Berhenti di warung buat makan mie.

Sungguh tampan Ghazi nan pandai,

Gagah berani menyelamatkan bumi.”

Tahu-tahu Ghazi sudah berdiri di atas kursi, dagunya ditopang ke atas, berharap diterpa sinar matahari sehingga bersinar layaknya oppa Korea. Sayang, alih-alih jerit histeris, suara sumbang terdengar dari bangku penonton.

Cebuurrrrr!!!” semua siap mendorong Ghazi ke kolam ikan koi. Untunglah ia diselamatkan oleh kedatangan mendadak Nyonya Nakamura. Telunjuk sang nenek ditegakkan  di depan bibirnya yang walau keriput tetap merah merona alami.
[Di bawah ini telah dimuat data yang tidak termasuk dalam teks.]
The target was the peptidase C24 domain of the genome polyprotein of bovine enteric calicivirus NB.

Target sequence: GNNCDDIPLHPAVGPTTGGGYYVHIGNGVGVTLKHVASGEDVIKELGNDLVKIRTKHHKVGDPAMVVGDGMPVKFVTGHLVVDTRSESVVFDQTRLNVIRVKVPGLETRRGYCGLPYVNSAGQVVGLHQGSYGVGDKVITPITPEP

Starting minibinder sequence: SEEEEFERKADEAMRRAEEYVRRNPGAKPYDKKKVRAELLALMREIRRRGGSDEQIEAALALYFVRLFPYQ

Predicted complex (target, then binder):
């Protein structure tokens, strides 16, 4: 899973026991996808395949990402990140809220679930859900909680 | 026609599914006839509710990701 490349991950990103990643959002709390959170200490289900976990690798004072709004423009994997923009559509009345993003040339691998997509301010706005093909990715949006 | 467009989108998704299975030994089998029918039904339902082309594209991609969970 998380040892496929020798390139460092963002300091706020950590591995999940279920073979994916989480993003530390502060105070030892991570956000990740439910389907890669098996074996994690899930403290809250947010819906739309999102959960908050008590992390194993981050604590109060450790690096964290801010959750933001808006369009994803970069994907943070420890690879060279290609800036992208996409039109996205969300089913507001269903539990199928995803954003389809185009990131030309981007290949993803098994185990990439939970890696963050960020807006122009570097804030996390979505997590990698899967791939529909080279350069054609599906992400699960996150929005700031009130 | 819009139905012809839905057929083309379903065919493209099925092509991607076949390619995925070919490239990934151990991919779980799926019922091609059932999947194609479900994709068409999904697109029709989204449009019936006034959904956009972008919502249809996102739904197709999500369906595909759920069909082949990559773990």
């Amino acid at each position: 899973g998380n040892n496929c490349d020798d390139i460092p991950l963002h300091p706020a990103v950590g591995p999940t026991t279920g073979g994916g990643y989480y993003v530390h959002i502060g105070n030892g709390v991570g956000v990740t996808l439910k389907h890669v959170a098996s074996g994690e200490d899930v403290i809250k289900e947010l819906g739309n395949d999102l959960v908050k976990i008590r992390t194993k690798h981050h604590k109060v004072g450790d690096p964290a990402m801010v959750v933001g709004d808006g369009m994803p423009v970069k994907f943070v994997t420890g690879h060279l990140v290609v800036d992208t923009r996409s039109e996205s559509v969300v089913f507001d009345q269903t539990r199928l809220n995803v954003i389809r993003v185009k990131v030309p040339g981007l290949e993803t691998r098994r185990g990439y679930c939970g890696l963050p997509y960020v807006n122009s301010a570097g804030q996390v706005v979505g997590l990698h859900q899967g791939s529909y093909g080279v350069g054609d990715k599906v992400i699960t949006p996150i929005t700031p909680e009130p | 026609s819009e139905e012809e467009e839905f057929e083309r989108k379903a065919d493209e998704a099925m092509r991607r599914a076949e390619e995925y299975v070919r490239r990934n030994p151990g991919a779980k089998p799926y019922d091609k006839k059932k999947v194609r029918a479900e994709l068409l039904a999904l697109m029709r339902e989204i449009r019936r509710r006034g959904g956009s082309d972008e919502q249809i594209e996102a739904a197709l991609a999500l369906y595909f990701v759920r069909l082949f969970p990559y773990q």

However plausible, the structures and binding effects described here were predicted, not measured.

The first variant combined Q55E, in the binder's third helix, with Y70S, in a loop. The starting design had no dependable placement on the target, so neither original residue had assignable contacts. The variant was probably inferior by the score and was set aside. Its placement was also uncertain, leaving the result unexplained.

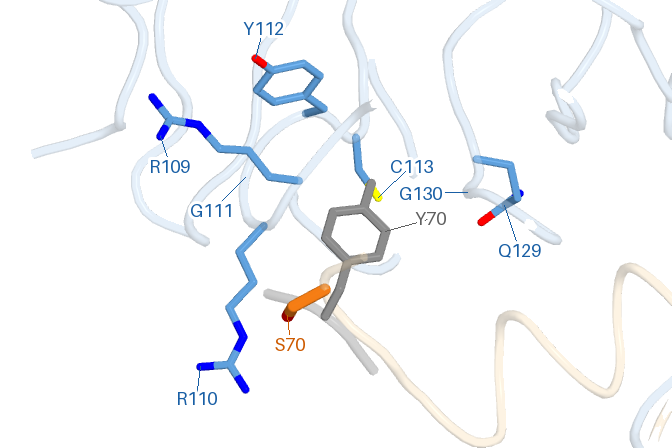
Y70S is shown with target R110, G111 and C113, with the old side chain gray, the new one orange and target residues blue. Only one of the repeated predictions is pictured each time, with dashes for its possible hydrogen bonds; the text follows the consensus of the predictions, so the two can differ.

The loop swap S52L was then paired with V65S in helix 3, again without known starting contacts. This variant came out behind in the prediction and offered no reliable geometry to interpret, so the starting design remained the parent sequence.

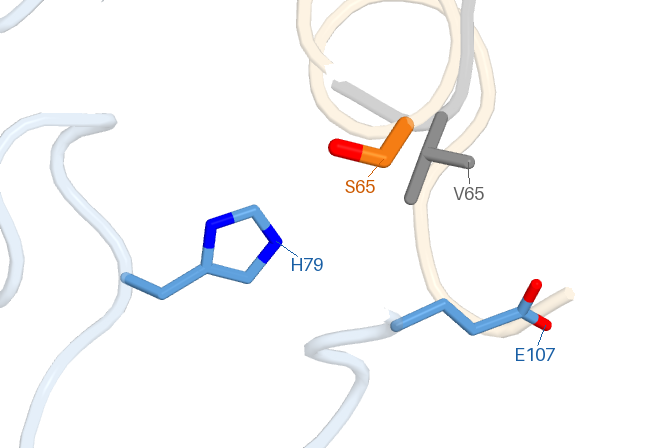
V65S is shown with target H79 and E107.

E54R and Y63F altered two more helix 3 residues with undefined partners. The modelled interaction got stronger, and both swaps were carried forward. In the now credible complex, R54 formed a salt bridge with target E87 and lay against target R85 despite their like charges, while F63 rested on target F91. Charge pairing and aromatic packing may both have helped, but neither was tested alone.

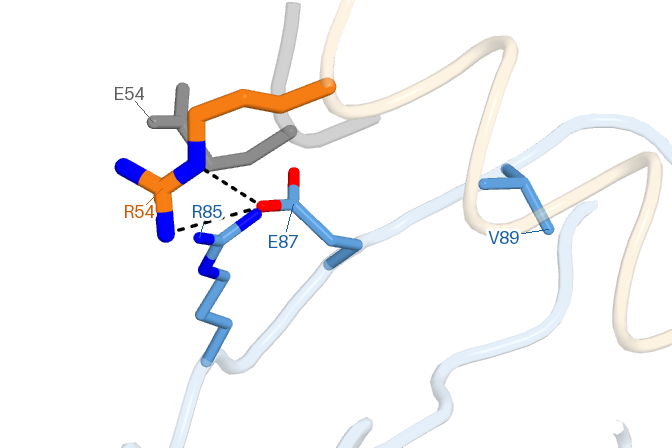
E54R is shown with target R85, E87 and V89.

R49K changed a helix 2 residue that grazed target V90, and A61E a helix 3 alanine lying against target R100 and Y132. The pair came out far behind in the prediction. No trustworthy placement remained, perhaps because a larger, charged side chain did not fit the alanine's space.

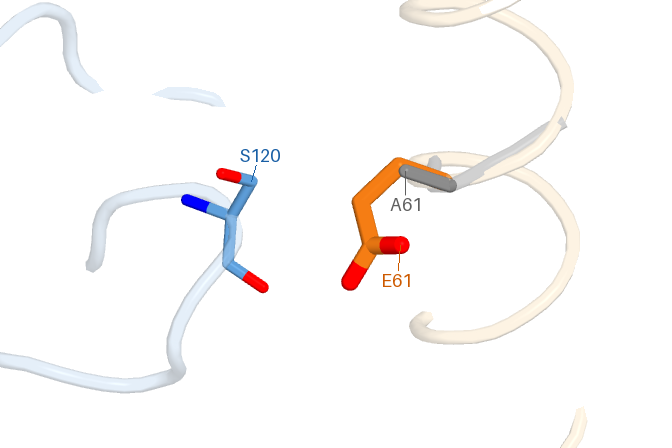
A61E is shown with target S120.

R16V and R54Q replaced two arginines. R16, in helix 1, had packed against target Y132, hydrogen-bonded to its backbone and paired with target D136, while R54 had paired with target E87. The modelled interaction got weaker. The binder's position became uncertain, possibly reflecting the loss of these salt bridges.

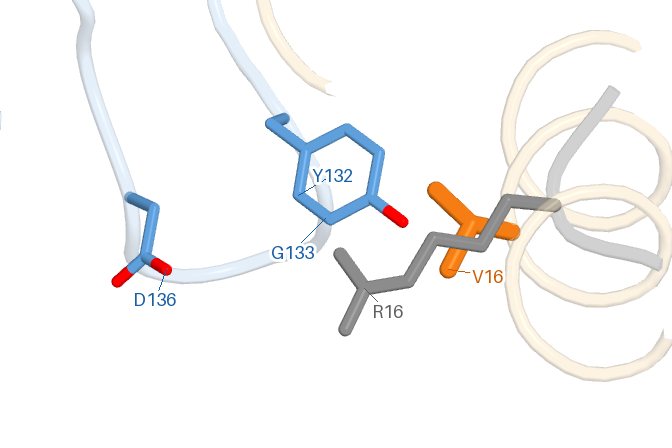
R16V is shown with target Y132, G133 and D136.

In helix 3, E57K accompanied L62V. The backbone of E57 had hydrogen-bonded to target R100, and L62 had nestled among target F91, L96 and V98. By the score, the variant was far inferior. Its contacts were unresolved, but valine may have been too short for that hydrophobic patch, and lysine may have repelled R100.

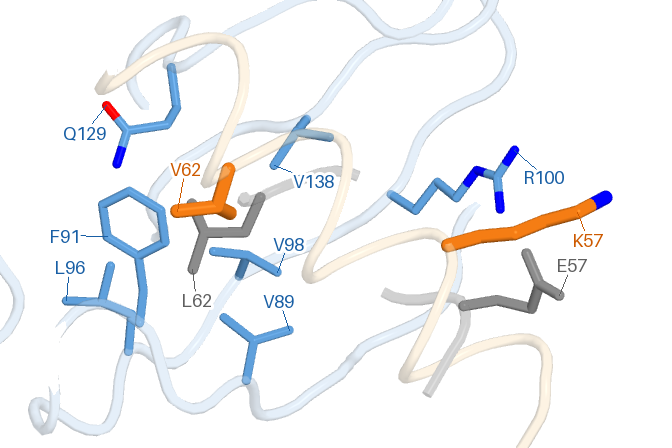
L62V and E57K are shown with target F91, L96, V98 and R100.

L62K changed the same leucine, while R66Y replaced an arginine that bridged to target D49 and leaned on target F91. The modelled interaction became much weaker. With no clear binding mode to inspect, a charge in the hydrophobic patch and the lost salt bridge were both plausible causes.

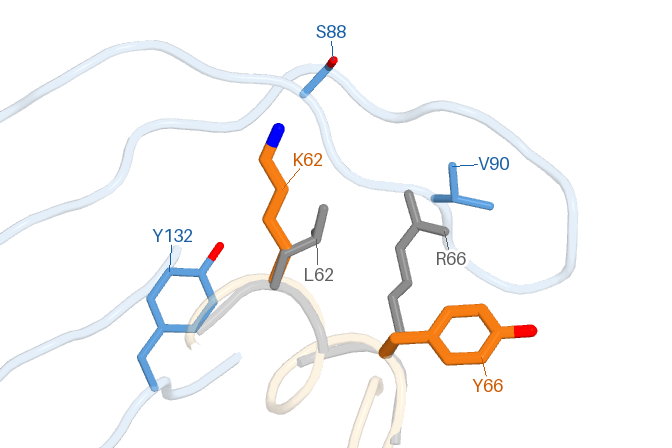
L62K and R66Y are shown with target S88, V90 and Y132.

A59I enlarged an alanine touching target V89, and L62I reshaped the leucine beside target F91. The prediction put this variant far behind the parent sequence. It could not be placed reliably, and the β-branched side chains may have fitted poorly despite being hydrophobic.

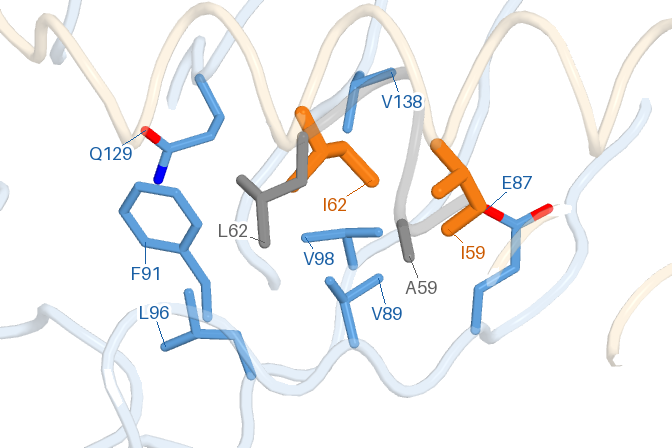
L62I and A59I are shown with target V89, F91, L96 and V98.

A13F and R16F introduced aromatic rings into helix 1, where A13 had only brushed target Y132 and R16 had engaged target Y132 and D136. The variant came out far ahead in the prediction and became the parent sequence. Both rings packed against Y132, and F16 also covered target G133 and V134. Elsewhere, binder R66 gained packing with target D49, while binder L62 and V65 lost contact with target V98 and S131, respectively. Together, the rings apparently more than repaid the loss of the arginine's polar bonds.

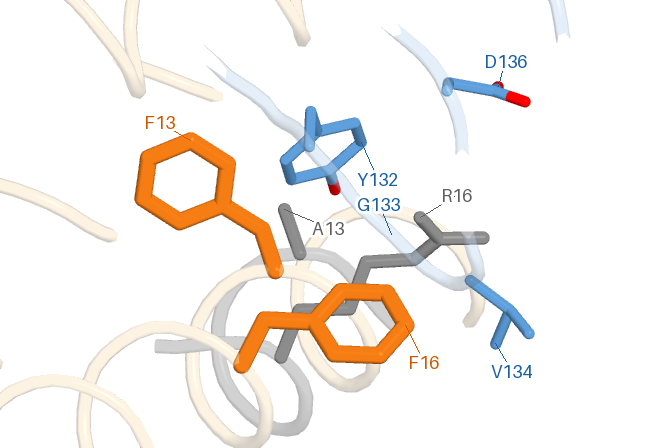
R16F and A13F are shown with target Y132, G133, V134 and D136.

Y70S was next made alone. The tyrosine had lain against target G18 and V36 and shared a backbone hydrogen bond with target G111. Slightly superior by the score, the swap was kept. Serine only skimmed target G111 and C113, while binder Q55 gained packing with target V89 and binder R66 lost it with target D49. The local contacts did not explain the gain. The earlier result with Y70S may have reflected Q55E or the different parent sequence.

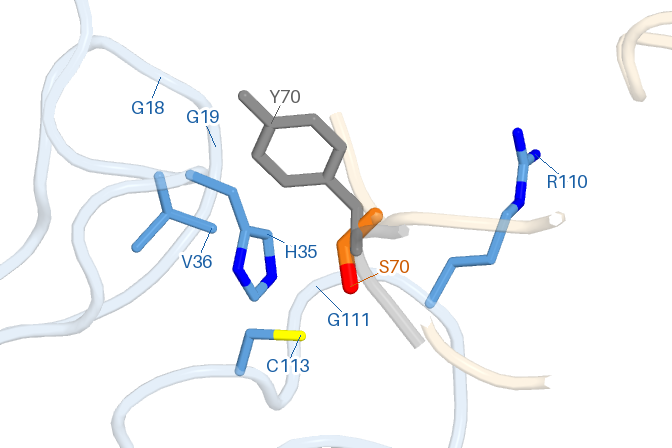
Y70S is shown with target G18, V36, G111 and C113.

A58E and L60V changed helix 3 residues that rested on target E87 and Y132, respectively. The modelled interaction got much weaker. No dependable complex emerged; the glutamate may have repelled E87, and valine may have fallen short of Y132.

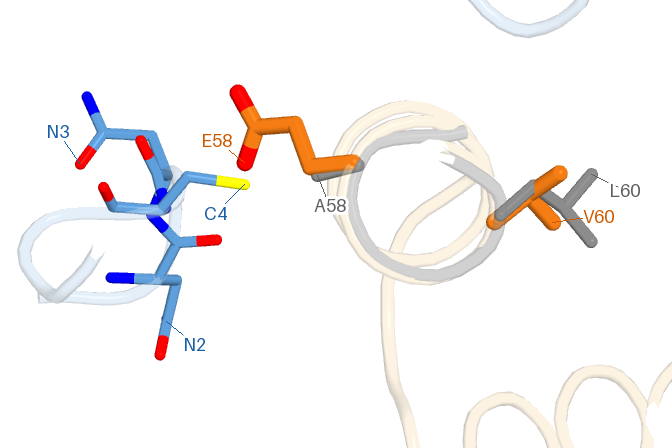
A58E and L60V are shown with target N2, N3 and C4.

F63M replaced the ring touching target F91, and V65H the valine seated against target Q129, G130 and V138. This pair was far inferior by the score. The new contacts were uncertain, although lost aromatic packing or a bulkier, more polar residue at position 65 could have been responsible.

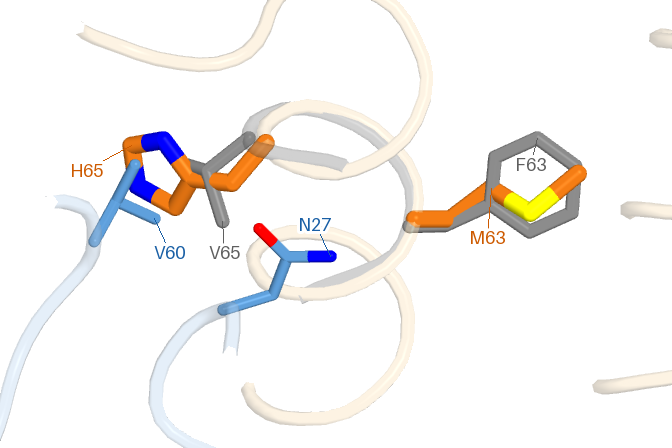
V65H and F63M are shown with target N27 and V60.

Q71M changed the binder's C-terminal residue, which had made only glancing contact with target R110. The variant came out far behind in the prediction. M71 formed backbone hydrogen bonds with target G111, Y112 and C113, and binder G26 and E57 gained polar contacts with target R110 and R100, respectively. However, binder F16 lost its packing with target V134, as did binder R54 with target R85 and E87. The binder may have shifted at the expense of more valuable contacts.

“Anak-anak, tolong tahan dulu sorak sorai kalian … ” matanya mengerling ke arah Prof. Nakamura yang sedang berbicara di telepon. Kerut-kerut wajahnya terlihat tegang. Beberapa kali beliau juga menggelengkan kepalanya.

Tak lama percakapan itu usai. Prof. Nakamura berjalan menghampiri anak-anak yang hanya diam dan menunduk. Beliau duduk di bangku terbesar. Sejenak ia menatap bunga-bunga sakura yang mekar, lalu menghela napas.

“Aku mengkhawatirkan masa depan kalian …,” kata beliau tiba-tiba sambil menyedekapkan tangan ke atas meja, lalu mencondongkan wajahnya ke arah anak-anak yang sedang berkumpul.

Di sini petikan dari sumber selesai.